Although tallow and candles do not appear on record until the 1570s, the raw material was available from the cattle which provided hides, and there must have been a considerable demand for candles. Painters, like the goldsmiths, may have found the Church a major customer: the cathedral of 1197 had important painted decoration. Churches needed chalices, patens (plates, commonly of silver or gold) and ornaments, and the goldsmiths may also have made matrices for seals. Reference to a tiler might mean a worker in ceramic tiles (perhaps for church floors) or a maker of tiles or one who worked with stone or slate roofing tiles: in 1491 a new house was to be roofed with tiles, as was the extension to the Black Friars' house in 1487.

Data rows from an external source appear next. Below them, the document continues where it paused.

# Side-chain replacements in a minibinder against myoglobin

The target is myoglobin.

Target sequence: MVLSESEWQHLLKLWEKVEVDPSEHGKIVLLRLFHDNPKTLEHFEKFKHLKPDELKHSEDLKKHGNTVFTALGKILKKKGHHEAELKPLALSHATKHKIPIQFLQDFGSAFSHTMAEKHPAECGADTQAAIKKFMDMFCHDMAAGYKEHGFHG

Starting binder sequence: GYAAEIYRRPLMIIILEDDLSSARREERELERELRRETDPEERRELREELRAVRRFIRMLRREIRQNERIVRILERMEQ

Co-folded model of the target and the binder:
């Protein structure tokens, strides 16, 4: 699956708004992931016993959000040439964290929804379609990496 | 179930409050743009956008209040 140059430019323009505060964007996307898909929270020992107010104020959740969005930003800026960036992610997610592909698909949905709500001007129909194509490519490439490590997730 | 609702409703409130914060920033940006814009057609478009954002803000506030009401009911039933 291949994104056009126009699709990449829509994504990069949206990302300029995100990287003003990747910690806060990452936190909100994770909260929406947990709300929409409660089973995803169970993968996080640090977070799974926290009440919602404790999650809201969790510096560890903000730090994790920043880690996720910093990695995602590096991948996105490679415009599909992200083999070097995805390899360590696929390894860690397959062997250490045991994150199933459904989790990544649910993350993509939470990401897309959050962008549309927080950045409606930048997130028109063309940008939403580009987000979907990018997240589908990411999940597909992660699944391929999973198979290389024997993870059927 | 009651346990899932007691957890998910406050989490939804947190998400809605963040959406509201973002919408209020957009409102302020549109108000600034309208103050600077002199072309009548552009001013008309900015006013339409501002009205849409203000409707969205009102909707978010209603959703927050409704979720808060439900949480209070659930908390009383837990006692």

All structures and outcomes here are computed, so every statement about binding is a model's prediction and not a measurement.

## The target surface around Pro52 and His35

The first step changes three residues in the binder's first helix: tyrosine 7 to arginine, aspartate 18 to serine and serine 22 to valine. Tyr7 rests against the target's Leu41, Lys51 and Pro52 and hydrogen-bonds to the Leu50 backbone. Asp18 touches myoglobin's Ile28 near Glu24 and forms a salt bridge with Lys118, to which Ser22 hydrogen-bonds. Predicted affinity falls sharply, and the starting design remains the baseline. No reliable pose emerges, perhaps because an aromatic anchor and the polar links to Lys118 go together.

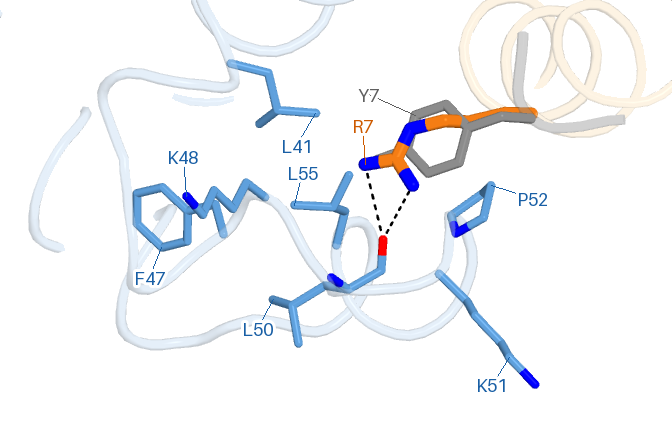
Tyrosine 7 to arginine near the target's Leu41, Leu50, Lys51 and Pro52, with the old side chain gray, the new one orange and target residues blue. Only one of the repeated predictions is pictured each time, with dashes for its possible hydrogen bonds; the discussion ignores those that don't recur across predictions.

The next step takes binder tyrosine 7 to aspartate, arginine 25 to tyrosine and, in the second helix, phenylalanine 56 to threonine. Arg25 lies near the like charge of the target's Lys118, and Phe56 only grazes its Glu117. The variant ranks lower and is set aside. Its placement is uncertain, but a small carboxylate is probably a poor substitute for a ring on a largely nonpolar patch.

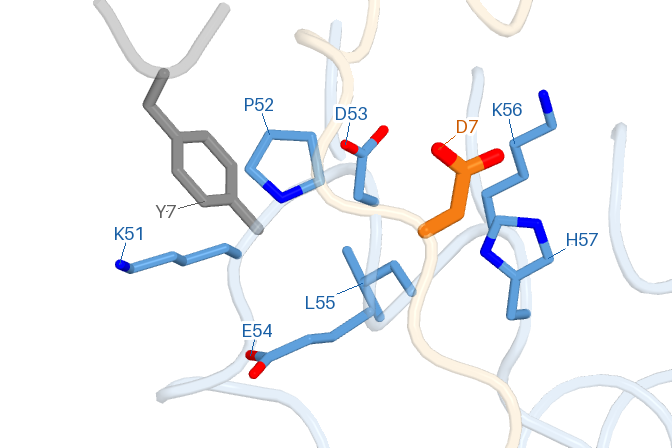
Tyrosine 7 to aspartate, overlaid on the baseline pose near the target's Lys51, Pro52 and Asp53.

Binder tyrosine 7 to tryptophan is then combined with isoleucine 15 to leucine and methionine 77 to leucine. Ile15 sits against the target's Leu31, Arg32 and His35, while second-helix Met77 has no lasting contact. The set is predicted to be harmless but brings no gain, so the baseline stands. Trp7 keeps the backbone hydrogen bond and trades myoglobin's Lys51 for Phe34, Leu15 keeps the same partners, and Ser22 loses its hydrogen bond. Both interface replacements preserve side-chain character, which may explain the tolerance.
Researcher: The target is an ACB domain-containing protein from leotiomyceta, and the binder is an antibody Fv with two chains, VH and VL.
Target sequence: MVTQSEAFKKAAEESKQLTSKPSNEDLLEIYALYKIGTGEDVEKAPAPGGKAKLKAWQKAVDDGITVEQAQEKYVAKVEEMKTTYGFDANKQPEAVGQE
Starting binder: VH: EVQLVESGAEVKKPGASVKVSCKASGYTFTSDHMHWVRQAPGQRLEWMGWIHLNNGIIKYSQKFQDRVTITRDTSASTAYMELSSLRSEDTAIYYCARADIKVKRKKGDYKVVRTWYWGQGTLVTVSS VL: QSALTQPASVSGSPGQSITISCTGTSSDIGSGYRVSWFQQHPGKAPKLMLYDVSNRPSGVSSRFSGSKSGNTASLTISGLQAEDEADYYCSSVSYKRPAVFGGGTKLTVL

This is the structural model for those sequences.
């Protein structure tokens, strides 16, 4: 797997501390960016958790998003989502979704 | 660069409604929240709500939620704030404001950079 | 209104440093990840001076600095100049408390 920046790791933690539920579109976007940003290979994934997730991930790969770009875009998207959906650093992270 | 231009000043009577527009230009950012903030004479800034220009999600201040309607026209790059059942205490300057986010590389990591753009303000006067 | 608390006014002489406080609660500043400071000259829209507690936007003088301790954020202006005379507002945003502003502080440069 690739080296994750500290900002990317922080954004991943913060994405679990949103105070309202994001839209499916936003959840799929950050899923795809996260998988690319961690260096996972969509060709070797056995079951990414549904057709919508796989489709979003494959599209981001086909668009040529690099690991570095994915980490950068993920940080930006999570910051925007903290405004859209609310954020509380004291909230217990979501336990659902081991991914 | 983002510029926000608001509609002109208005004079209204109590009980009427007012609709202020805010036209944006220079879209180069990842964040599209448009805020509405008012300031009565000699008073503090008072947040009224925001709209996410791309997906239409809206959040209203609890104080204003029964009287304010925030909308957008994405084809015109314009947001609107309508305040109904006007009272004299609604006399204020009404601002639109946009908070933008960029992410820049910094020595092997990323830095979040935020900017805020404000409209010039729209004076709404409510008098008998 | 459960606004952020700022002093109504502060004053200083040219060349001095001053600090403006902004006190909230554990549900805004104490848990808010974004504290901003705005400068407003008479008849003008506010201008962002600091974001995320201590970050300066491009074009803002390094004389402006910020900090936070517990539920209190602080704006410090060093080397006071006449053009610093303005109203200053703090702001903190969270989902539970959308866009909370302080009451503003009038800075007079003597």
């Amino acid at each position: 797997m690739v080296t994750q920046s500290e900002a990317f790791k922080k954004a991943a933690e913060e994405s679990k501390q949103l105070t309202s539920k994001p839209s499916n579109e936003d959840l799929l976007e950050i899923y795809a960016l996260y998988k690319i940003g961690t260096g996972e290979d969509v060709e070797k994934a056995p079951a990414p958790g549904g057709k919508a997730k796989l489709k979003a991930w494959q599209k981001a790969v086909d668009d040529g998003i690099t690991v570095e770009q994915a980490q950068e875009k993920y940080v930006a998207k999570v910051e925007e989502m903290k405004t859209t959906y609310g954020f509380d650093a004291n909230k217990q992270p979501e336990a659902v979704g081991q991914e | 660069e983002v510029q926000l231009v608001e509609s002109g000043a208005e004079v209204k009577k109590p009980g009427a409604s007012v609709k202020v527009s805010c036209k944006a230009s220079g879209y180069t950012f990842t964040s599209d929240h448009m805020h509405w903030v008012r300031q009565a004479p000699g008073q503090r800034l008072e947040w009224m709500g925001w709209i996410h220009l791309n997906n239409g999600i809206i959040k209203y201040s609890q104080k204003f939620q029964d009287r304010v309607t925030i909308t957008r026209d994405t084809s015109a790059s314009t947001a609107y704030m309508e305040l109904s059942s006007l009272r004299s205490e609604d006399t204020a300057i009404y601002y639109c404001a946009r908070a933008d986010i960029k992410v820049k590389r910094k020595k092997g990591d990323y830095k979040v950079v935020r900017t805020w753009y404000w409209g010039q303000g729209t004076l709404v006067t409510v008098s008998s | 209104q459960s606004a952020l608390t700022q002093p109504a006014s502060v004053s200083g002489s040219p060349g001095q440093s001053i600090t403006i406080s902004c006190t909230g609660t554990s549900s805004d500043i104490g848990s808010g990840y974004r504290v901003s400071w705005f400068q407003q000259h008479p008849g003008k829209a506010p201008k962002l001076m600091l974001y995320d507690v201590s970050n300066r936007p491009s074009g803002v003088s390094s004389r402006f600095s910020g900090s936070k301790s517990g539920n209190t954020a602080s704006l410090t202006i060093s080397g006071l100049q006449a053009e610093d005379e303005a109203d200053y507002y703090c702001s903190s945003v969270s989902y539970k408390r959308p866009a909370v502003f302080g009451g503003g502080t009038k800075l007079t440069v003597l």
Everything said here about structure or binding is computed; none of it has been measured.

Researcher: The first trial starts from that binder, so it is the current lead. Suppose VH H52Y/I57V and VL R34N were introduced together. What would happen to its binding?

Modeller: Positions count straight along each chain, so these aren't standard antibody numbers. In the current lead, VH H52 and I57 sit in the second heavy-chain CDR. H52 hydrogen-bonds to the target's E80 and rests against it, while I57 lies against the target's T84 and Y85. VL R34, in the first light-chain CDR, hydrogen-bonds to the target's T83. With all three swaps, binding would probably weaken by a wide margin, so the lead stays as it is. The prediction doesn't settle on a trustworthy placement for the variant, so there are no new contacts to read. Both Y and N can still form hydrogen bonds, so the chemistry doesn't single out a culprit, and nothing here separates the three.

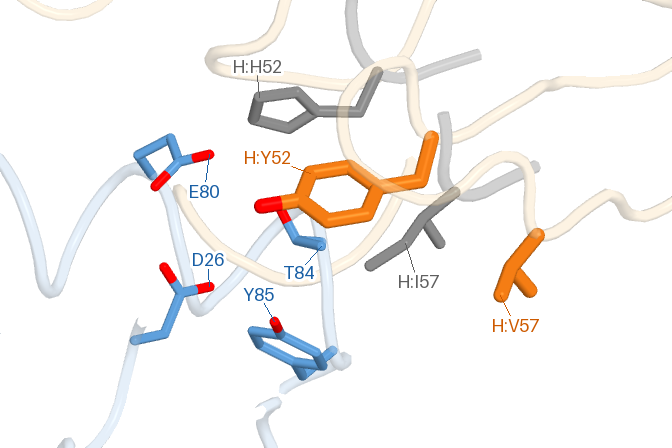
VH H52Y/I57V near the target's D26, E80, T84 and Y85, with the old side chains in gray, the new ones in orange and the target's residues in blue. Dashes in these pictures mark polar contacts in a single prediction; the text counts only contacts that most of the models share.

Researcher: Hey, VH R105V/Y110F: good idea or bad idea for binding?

Between 1516 and 1559 several bodies of craftsmen were given official recognition and protection in incorporations. These included: skinners and furriers, websters (weavers, specifically including women), hammermen, tailors, masons, and cordiners and barkers (those who used tree bark for tanning). Their documents contain the earliest references to furriers, buckle-makers, armourers, barkers, slaters, sawyers and quarriers, but there is no reason to suppose that these trades were new.
The only industrial technology known specifically from Glasgow is the references to limeholes (pits in which liquid prepared from lime was used to remove the hair from animal skins) and the excavated mill of c 1300 on the Poldrait Burn: it was a two-storey wooden building, probably with an undershot wheel; the banks of the stream were lined with oak posts and wattles of hazel and cherry wood.
The rest has to be deduced from the existence of the industries themselves. It is not even certain if the various tools used, such as hammers, axes, saws, tongs and moulds, were made in Glasgow, but presumably they had to be mended there. Stone had to be shaped, sometimes roughly, before being transported to the site of a new building. Timber had to be felled and shaped for scaffolding, house-building and internal features such as floors. We do not know what fuel was used for the numerous kilns, but wood, peat and coal were all available. Bakers needed ovens, and weavers, looms; cordiners, cobblers and goldsmiths needed benches; brewing, tanning, dyeing and fulling all required water and pits, vats or tubs. It is not known if coal was mined by sinking shafts or by open cast workings. Fishermen may have used nets or fish-weirs to catch salmon in the shallow Clyde.
Kilns, ovens, forges and tubs for dyeing all depended on fire, and it is likely that they were confined with their smoke, noise and smells to the backlands of town properties.